“Sue Ryder – a life lived for others.”
Schools, especially, should encourage their pupils to read this inspiring story of Sue Ryder.
Joanna Bogle’s fine biography of Baroness Ryder of Warsaw deserves to be widely read. Sue Ryder came from the same generation as Queen Elizabeth II – and along with other remarkable contemporaries such as Daphne Park (Baroness Park of Monmouth), Tony Lothian (the Marchioness of Lothian), Dame Cicely Saunders and Phyllis Bowman – they shared and were animated by similar beliefs; upheld the common good and were committed to charitable philanthropy and public service.
Sue Ryder’s life and that of her husband, Lord (Leonard) Cheshire, both of whom I met, are truly remarkable. In a marriage made in heaven their lives are the very best of British.
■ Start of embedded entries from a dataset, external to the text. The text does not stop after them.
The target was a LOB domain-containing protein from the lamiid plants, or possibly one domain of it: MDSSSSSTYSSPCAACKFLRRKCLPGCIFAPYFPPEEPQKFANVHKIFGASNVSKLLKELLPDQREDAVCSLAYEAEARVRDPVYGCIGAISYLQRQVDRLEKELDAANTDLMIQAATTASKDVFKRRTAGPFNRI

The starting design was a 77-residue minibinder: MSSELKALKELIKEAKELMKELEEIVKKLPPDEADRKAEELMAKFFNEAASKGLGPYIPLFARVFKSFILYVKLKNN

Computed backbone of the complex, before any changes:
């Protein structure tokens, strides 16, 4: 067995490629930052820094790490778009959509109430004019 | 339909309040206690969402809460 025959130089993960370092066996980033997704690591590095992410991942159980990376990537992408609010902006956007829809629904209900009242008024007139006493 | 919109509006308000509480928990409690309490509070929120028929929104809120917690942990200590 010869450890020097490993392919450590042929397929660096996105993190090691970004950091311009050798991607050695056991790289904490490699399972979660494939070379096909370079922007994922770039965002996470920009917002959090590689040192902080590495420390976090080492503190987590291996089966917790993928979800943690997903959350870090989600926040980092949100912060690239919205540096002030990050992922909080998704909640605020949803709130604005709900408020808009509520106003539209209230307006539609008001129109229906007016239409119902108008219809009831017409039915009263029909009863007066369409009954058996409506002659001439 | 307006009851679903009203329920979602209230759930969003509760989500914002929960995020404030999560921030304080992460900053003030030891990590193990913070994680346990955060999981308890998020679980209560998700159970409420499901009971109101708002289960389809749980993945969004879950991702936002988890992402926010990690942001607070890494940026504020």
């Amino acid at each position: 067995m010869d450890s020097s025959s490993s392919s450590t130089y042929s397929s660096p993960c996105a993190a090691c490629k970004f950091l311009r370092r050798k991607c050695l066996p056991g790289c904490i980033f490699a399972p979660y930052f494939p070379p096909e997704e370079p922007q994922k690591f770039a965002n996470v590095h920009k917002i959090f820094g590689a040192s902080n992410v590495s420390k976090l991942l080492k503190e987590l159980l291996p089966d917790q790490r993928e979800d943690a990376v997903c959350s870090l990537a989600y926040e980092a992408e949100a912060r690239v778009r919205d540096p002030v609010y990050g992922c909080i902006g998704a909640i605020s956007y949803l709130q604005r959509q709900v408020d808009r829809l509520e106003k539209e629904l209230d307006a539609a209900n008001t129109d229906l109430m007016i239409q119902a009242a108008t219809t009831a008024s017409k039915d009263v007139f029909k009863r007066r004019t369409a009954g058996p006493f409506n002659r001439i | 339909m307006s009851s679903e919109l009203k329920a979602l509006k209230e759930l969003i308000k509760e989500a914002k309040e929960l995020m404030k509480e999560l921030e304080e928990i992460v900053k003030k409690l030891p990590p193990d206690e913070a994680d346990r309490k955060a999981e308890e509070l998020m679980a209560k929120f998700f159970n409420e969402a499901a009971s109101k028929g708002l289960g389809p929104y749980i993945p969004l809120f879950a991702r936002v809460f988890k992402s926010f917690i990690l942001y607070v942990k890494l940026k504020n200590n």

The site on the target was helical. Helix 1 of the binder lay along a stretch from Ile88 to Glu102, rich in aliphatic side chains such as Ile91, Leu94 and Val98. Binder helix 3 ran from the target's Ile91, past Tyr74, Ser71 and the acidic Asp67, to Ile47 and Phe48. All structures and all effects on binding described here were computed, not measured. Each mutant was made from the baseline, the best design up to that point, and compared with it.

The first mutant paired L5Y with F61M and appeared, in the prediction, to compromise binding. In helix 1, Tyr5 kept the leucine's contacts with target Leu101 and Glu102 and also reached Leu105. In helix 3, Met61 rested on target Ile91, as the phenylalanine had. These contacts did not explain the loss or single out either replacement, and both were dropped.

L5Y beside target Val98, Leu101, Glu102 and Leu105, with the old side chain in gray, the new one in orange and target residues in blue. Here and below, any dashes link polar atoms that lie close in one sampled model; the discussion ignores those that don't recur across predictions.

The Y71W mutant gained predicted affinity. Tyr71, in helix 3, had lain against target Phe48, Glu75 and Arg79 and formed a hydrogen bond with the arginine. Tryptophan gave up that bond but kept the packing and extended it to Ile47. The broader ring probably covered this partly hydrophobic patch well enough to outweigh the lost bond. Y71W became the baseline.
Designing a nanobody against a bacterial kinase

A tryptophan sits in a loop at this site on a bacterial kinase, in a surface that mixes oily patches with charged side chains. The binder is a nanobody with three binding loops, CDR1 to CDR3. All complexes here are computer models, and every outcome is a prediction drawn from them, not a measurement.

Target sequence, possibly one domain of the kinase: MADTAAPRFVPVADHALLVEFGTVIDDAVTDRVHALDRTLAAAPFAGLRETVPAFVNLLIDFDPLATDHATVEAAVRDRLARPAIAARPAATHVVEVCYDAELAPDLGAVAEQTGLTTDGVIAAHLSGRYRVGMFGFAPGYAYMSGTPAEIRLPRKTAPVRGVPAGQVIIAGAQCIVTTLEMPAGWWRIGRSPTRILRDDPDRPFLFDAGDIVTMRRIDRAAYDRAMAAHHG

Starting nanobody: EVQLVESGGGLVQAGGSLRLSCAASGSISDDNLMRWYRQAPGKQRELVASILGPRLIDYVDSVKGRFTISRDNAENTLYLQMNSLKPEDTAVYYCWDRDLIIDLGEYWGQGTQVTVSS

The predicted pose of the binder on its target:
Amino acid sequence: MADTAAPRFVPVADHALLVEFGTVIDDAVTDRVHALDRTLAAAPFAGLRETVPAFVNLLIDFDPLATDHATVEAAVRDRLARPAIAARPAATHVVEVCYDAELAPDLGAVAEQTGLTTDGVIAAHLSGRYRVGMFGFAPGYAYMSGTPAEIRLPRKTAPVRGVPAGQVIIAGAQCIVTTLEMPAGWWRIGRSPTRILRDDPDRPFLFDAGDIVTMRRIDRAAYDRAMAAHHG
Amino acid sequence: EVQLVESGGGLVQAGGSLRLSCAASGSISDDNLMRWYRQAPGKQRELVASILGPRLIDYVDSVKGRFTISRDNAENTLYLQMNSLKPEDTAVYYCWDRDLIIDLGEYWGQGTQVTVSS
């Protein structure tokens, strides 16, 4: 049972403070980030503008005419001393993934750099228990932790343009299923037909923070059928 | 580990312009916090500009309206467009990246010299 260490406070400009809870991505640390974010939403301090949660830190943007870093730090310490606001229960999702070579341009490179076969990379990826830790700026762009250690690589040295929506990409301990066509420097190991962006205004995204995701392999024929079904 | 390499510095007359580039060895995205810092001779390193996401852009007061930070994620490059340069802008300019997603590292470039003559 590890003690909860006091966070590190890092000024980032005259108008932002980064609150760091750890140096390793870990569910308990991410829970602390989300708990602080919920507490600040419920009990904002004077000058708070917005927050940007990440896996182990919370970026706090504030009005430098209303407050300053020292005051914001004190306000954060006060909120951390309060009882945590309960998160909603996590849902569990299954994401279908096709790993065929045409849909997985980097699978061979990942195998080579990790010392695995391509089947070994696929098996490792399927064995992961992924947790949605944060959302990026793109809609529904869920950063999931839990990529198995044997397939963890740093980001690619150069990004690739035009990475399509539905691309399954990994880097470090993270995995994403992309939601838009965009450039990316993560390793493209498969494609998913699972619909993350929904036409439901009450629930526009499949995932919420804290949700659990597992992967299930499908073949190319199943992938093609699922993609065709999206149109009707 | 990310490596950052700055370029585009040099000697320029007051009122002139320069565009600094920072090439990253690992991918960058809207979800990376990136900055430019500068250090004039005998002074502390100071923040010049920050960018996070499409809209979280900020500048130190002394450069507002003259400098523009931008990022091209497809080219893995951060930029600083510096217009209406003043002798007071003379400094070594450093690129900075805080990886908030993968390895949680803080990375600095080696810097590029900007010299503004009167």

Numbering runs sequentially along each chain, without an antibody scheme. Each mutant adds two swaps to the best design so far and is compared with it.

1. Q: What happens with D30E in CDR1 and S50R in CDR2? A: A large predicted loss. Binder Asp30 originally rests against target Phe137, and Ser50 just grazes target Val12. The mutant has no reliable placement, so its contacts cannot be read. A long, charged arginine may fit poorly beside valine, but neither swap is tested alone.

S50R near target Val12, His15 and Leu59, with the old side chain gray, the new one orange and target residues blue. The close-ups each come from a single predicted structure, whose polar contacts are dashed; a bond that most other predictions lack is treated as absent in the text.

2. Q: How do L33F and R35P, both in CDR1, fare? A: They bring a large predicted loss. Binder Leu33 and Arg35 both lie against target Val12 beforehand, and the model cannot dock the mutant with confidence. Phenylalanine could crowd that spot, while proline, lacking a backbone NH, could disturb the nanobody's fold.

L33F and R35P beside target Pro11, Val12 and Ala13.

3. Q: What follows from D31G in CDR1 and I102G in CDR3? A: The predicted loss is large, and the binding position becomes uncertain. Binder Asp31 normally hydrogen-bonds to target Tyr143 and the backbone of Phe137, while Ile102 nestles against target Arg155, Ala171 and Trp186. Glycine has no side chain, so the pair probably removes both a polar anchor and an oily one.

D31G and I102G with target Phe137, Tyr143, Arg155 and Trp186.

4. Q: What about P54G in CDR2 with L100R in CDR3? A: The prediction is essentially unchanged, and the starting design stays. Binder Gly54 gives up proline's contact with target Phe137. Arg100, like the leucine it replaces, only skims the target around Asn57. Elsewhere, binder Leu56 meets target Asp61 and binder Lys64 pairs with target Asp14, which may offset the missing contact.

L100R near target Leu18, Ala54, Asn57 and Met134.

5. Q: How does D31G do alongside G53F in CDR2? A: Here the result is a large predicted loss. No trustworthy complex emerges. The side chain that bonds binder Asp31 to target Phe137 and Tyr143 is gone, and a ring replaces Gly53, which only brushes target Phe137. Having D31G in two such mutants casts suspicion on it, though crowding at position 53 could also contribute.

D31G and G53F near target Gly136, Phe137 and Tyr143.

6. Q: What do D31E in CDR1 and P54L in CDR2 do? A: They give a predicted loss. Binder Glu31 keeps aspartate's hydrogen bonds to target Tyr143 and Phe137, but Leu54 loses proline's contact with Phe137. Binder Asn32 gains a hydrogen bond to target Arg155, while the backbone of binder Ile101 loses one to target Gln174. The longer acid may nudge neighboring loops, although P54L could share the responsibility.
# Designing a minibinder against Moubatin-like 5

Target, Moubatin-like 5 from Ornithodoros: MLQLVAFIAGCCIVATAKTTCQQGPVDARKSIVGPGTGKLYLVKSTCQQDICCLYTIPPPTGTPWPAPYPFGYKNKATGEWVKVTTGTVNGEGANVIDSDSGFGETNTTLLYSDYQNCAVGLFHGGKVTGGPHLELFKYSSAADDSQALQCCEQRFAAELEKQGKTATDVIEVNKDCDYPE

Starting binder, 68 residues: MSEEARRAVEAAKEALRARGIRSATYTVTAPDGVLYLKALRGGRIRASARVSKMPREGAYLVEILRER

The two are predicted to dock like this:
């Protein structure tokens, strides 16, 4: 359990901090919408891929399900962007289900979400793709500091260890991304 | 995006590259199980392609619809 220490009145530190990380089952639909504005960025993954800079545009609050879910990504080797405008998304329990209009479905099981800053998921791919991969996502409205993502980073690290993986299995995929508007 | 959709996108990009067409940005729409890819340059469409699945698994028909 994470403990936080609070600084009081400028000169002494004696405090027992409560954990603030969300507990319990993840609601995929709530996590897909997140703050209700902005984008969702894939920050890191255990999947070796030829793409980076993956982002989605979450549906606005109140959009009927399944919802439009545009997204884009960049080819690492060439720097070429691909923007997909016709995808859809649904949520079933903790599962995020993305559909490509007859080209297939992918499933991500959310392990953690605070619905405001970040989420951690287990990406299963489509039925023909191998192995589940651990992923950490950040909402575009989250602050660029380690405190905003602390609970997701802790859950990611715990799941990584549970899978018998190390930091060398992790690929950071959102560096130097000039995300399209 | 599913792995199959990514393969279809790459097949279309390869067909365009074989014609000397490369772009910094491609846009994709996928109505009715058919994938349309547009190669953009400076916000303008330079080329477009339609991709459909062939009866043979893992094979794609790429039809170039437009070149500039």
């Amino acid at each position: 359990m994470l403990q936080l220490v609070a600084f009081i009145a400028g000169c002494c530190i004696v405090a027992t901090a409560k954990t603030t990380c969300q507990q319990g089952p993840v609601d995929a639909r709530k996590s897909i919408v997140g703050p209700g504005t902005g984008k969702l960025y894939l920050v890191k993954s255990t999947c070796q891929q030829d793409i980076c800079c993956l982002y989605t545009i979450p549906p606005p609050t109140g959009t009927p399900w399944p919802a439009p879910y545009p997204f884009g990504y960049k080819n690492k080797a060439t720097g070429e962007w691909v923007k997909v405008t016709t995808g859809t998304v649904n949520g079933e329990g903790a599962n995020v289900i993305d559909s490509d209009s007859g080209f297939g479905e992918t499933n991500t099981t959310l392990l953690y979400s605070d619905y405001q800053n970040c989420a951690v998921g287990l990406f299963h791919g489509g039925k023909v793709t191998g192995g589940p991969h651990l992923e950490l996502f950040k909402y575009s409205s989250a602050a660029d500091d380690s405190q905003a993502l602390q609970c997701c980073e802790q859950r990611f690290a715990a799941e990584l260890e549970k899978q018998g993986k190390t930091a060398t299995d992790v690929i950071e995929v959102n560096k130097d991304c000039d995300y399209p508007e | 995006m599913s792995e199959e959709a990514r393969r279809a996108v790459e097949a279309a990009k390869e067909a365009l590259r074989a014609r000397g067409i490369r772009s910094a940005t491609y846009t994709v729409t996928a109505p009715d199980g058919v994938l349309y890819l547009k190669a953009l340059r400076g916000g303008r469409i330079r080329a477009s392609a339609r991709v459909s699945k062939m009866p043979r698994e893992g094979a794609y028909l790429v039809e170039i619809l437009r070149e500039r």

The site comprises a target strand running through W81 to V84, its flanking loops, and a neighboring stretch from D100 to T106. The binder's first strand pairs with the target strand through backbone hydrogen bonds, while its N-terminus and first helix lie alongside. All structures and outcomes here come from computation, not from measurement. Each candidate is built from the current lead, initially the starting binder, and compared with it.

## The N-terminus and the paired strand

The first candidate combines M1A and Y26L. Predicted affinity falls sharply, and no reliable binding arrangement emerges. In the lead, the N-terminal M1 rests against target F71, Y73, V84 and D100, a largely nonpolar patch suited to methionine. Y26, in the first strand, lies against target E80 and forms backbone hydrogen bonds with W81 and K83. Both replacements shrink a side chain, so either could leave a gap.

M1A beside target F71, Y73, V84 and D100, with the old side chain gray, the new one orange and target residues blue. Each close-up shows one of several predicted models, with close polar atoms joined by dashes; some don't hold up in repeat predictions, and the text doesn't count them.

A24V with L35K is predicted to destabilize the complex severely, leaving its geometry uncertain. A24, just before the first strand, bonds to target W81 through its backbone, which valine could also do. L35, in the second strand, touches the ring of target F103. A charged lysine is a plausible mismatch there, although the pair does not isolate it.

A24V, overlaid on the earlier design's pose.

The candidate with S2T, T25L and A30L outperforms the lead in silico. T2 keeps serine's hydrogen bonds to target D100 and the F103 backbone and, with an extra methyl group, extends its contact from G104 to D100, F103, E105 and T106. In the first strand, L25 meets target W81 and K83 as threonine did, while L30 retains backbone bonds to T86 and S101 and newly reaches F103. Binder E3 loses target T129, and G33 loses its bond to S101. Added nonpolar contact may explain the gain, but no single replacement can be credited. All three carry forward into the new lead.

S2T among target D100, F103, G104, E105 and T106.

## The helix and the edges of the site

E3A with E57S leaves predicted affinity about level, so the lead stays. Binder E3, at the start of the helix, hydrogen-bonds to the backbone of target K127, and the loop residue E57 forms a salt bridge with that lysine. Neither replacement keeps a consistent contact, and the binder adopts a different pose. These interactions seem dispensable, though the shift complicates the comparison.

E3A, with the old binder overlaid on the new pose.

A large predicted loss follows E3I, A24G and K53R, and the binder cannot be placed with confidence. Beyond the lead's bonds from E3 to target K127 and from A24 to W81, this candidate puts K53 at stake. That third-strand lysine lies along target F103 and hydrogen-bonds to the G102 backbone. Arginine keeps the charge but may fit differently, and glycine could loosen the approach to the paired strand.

Always driving herself in vehicles which she named – from Jeremiah to Maybug – Sue once told me she was “just a truck driver.” In 1953 those trucks reached many of the 220,000 displaced people in Europe still living in atrocious conditions- including survivors of concentration camps and afflicted by TB and other terrible afflictions. Over the decades which followed the work continued all over the world, including in Tigray in the 1980s and in Bosnia in the 1900s.
Today she would be in Ukraine.
Her practical work for refugees, for disabled and frail people is a text for our times. So was the way she raised her voice against injustice and for the vulnerable and voiceless.
Her belief that we should “help the person in front of you” challenges each of us to remember that even if you can’t solve the problems of the entire world, it’s not a reason for solving any of them.
Sue Ryder was without doubt the stuff of which saints are made.